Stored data
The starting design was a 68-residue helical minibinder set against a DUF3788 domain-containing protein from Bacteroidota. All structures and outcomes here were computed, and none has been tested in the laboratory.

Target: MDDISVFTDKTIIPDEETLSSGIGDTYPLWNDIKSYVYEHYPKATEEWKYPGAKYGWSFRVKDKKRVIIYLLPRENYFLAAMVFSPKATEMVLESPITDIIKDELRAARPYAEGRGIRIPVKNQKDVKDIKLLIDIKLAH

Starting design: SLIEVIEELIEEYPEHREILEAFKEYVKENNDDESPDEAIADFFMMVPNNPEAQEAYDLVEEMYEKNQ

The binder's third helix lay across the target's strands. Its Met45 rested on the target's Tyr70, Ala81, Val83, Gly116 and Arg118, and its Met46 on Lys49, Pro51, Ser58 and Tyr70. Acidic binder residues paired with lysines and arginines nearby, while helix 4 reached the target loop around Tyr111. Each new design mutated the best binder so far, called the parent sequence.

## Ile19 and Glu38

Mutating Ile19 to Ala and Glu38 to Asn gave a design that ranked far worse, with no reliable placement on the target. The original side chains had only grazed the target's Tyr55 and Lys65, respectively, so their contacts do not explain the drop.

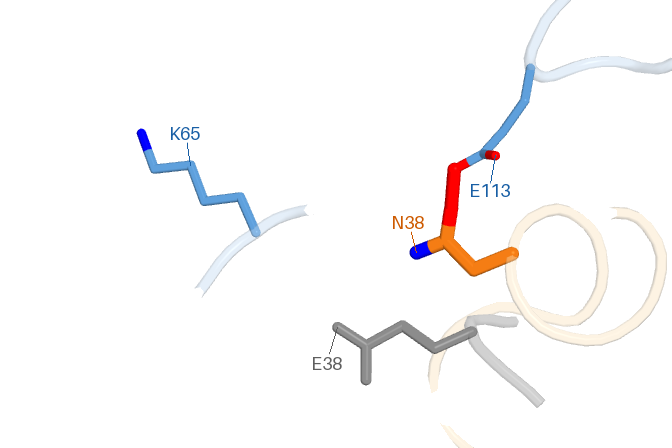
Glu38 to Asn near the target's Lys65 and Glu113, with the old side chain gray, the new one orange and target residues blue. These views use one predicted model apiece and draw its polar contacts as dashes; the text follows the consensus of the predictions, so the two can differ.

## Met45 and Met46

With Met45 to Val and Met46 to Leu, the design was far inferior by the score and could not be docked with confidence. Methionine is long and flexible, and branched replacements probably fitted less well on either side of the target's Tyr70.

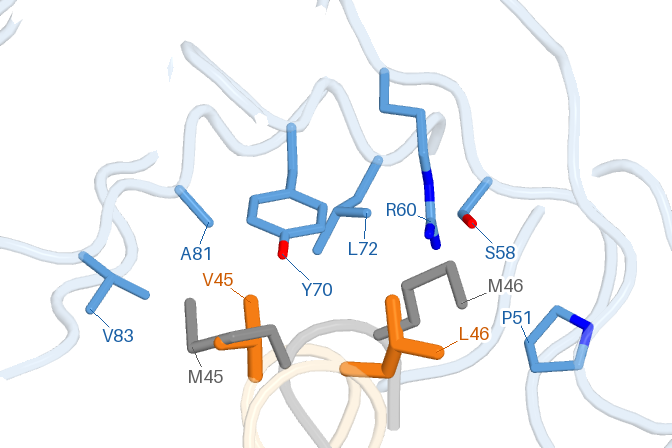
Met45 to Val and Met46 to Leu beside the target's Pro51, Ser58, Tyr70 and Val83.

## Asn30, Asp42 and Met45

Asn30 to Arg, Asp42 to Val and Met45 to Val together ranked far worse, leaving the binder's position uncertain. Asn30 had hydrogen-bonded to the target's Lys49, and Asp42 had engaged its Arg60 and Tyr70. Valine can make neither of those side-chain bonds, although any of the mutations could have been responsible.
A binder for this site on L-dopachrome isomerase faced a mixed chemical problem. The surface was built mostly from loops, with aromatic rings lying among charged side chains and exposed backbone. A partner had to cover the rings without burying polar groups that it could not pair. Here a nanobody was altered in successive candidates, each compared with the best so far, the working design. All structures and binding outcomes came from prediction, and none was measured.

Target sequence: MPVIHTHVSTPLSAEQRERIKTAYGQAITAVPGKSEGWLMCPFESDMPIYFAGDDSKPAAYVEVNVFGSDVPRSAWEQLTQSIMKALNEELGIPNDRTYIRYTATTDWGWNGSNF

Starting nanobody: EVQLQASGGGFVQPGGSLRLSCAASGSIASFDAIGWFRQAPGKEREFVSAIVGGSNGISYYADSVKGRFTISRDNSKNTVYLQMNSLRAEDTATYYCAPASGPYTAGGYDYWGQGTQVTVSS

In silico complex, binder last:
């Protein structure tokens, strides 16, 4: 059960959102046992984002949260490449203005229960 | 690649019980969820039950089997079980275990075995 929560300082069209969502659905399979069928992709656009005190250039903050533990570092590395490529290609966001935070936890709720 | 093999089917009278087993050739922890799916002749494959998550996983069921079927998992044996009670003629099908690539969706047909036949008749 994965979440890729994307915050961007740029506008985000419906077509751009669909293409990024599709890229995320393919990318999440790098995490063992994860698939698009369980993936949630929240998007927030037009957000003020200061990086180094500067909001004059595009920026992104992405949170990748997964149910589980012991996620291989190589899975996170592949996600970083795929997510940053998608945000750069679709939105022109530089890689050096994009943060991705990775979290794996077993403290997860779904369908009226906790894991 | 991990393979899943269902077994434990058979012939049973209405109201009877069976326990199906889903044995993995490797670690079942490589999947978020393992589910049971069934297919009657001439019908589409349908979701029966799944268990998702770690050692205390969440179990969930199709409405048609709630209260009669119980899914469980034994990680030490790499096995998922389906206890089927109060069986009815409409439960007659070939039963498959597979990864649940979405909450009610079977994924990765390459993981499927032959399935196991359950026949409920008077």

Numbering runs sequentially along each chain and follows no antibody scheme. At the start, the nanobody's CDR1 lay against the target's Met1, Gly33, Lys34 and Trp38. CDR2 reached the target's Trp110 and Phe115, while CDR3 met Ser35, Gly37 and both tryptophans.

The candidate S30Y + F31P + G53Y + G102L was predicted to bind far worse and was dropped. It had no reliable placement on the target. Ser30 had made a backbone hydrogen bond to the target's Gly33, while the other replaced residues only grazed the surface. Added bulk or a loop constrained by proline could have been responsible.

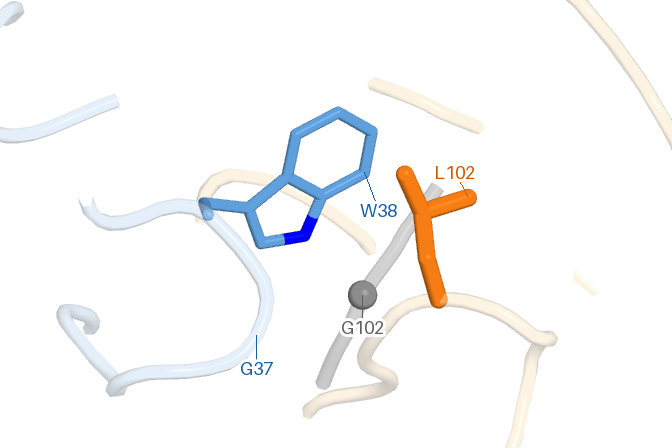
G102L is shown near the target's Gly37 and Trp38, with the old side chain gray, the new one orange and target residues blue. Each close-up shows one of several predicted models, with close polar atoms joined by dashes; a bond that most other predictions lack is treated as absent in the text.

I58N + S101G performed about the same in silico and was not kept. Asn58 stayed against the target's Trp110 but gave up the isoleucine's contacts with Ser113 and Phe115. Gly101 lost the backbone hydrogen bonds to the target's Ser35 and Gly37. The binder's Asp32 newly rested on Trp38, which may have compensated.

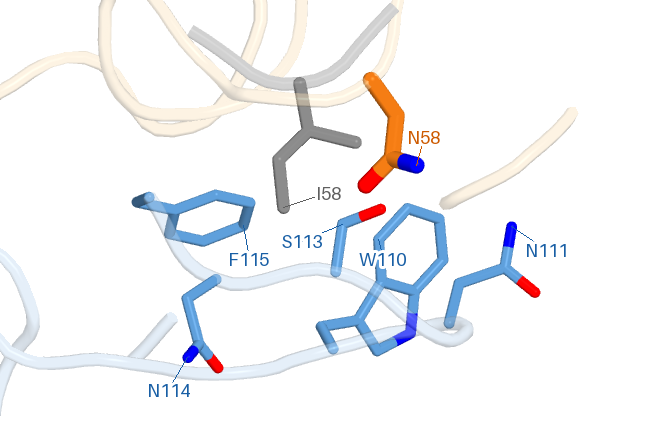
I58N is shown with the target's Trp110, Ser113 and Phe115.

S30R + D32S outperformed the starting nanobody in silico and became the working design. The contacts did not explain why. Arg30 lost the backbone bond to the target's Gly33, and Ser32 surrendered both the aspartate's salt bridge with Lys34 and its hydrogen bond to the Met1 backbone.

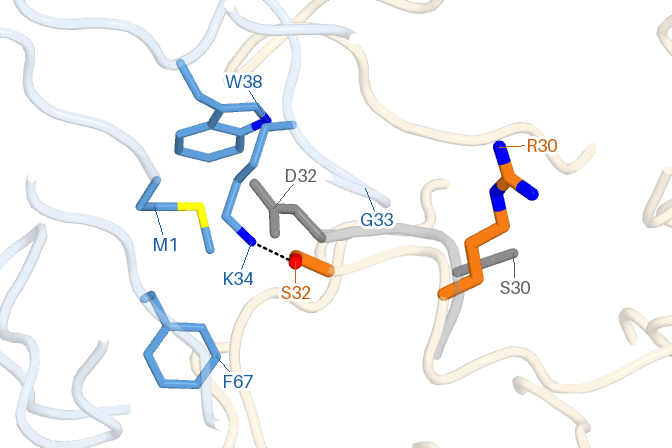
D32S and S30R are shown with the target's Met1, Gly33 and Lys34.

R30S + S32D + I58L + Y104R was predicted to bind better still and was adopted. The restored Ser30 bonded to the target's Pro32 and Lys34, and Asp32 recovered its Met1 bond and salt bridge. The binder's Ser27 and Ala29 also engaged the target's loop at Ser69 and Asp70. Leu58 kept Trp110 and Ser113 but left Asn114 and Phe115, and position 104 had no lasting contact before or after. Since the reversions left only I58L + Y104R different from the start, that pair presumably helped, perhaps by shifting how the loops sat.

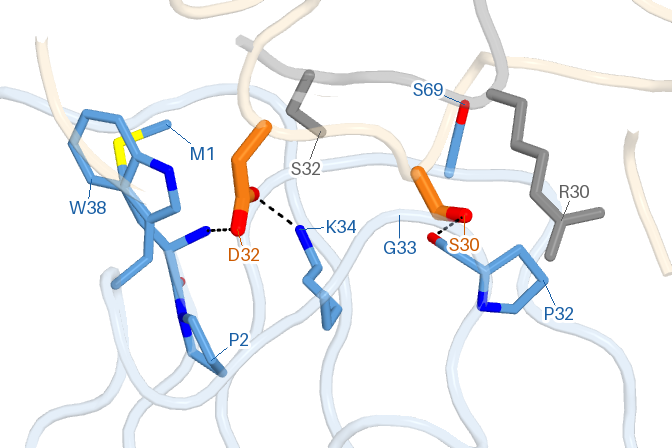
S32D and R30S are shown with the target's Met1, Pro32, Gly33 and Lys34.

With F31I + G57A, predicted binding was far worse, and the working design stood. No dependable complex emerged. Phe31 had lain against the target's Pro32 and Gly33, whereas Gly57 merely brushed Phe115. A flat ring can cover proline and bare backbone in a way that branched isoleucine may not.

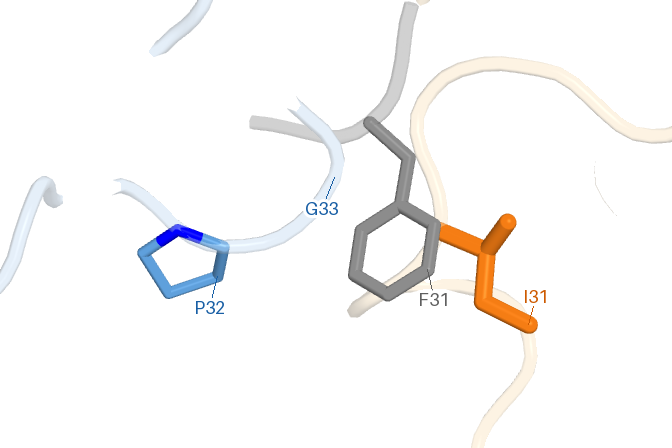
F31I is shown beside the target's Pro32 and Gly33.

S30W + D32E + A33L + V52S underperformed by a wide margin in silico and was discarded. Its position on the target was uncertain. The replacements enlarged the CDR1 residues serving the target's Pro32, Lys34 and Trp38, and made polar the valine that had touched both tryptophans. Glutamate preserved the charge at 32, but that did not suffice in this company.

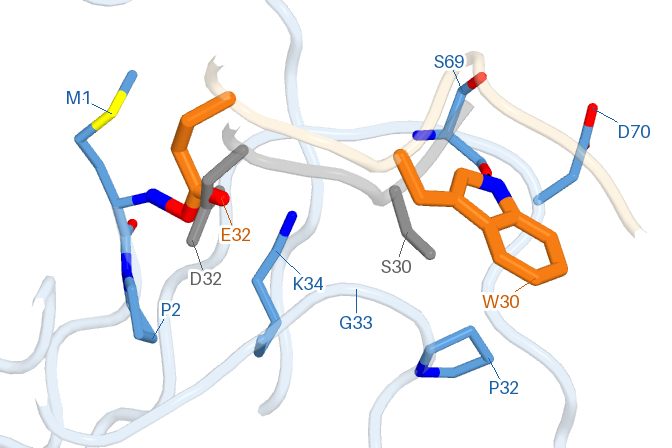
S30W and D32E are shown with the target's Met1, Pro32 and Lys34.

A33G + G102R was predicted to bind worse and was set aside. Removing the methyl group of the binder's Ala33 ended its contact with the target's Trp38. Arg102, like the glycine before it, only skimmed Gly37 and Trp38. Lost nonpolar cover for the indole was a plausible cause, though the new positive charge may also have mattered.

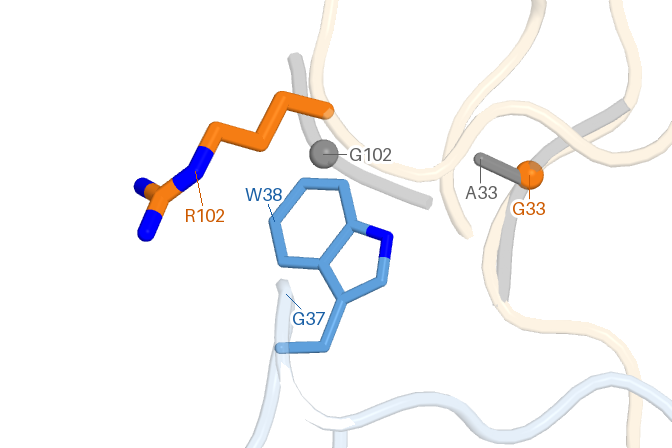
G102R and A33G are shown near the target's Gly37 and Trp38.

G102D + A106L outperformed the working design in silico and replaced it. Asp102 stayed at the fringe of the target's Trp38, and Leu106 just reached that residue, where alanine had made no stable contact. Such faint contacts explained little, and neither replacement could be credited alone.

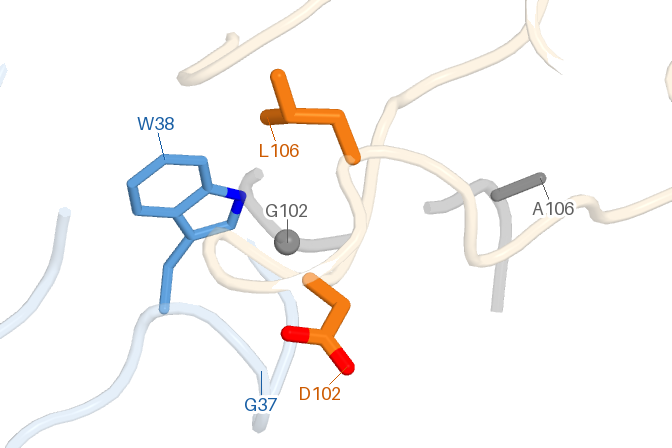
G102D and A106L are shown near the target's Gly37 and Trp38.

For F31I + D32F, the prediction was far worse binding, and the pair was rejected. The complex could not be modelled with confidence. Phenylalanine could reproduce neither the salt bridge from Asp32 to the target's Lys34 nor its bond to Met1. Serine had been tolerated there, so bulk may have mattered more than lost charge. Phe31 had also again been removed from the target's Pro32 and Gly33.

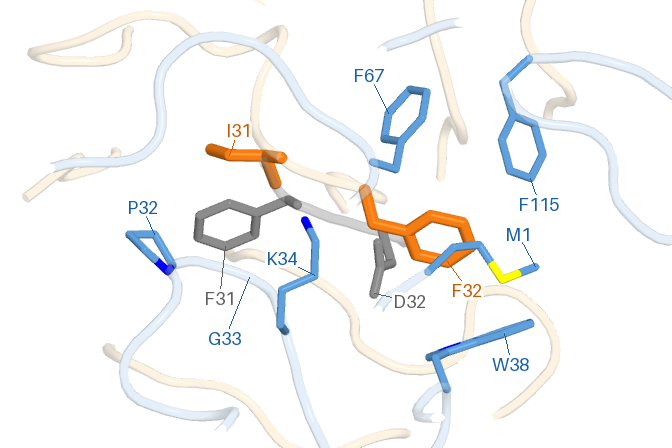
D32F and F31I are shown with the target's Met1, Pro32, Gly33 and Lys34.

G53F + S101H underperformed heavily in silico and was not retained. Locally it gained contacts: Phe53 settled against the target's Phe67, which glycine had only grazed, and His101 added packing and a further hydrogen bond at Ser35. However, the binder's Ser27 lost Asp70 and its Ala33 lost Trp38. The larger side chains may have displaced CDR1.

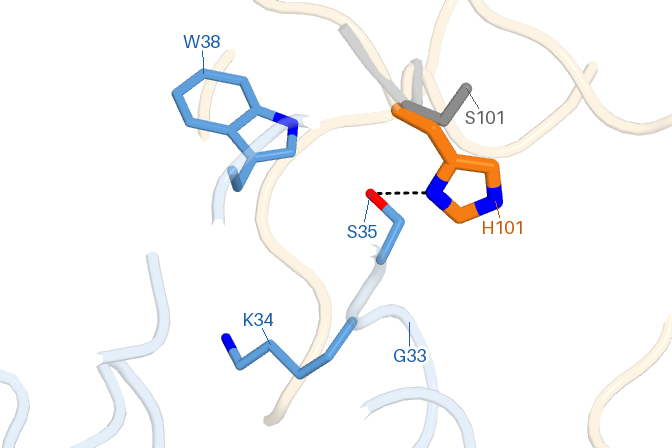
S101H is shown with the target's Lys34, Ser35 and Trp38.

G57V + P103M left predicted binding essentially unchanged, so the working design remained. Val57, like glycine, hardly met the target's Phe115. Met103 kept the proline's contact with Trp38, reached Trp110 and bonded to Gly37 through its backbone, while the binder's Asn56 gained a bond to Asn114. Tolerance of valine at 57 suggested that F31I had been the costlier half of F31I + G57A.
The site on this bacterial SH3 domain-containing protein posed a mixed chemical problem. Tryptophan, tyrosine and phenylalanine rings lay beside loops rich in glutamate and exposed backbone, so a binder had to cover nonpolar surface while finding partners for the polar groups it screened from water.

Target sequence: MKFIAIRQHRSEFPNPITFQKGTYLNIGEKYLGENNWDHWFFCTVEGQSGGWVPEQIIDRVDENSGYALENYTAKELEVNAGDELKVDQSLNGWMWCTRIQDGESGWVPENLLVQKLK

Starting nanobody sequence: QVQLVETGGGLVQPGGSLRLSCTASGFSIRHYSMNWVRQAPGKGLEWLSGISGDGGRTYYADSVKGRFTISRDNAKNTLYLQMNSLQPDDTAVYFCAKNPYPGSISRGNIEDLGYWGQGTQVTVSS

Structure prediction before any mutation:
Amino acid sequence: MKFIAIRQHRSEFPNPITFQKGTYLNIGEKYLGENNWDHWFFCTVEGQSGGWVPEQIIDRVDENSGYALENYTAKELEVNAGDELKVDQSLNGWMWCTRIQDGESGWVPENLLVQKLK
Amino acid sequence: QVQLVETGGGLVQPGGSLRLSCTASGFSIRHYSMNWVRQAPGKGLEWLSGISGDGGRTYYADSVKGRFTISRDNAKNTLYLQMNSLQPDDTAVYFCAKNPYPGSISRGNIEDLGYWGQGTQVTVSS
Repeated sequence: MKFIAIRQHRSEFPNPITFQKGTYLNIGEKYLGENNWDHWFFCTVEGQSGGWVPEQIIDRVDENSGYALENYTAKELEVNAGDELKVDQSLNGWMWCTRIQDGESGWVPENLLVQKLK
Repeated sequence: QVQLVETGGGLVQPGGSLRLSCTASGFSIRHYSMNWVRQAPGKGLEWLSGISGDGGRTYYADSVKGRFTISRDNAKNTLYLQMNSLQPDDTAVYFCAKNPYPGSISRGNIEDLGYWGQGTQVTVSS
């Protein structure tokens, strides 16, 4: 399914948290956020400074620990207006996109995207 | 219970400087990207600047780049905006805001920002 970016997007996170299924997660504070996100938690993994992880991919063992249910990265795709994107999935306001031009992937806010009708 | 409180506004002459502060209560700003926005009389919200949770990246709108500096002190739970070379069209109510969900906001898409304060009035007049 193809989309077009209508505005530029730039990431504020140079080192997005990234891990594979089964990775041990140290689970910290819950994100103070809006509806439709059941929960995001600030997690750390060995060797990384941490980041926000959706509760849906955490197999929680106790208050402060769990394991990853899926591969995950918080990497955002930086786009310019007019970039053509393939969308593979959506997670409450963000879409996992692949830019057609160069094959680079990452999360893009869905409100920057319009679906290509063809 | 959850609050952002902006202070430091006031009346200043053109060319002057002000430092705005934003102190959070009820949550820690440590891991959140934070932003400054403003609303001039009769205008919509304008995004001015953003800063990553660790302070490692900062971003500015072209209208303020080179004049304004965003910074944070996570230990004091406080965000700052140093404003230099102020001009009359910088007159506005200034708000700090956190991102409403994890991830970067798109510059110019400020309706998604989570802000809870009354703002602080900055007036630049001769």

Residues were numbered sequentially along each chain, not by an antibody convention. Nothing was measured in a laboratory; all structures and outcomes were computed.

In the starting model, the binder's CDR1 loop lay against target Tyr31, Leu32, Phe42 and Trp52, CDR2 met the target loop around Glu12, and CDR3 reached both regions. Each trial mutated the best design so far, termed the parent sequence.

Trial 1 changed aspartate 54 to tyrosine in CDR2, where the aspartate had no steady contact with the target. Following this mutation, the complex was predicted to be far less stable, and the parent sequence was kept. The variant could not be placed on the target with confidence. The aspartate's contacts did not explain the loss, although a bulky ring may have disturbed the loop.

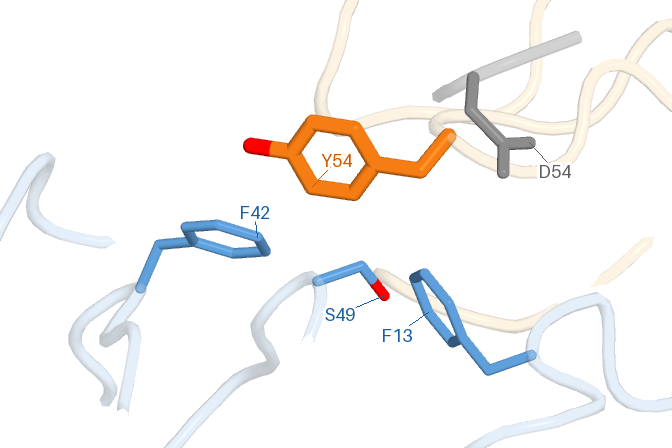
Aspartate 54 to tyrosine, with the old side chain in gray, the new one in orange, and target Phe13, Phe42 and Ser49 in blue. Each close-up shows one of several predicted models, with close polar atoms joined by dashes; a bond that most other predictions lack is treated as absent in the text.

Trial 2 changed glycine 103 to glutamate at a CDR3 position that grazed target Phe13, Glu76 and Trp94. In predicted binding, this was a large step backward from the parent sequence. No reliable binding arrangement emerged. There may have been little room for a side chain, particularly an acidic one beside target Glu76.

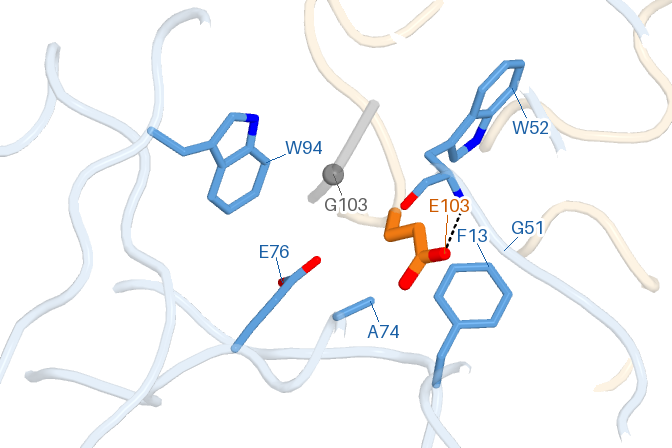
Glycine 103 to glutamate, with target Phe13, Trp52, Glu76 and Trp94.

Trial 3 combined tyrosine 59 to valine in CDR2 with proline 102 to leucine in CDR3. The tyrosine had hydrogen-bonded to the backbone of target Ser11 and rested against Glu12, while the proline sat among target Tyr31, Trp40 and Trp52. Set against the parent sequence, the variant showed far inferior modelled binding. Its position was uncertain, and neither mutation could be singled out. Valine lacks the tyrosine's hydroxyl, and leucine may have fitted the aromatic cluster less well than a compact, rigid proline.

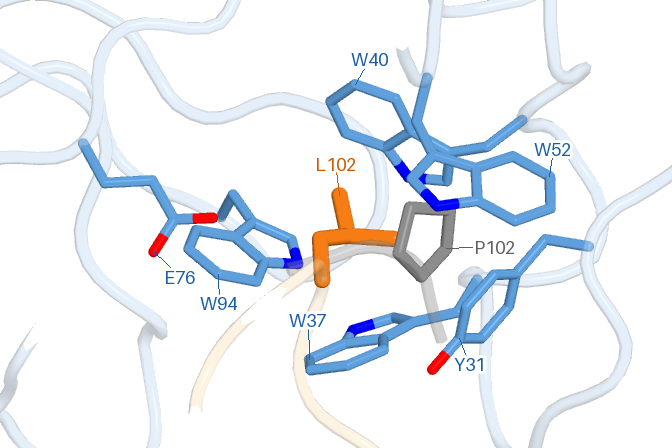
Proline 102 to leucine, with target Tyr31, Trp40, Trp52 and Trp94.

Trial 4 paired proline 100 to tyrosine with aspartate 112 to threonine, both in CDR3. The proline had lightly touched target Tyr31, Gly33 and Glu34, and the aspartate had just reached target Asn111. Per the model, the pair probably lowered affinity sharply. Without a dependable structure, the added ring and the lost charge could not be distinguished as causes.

Task to carry out
All pictures are to be skipped; the lines from the first line of the records through the line containing "## Met45 and Met46" are to be repeated exactly, both ends included.

Solution for this exercise
The starting design was a 68-residue helical minibinder set against a DUF3788 domain-containing protein from Bacteroidota. All structures and outcomes here were computed, and none has been tested in the laboratory.

Target: MDDISVFTDKTIIPDEETLSSGIGDTYPLWNDIKSYVYEHYPKATEEWKYPGAKYGWSFRVKDKKRVIIYLLPRENYFLAAMVFSPKATEMVLESPITDIIKDELRAARPYAEGRGIRIPVKNQKDVKDIKLLIDIKLAH

Starting design: SLIEVIEELIEEYPEHREILEAFKEYVKENNDDESPDEAIADFFMMVPNNPEAQEAYDLVEEMYEKNQ

The binder's third helix lay across the target's strands. Its Met45 rested on the target's Tyr70, Ala81, Val83, Gly116 and Arg118, and its Met46 on Lys49, Pro51, Ser58 and Tyr70. Acidic binder residues paired with lysines and arginines nearby, while helix 4 reached the target loop around Tyr111. Each new design mutated the best binder so far, called the parent sequence.

## Ile19 and Glu38

Mutating Ile19 to Ala and Glu38 to Asn gave a design that ranked far worse, with no reliable placement on the target. The original side chains had only grazed the target's Tyr55 and Lys65, respectively, so their contacts do not explain the drop.

Glu38 to Asn near the target's Lys65 and Glu113, with the old side chain gray, the new one orange and target residues blue. These views use one predicted model apiece and draw its polar contacts as dashes; the text follows the consensus of the predictions, so the two can differ.

## Met45 and Met46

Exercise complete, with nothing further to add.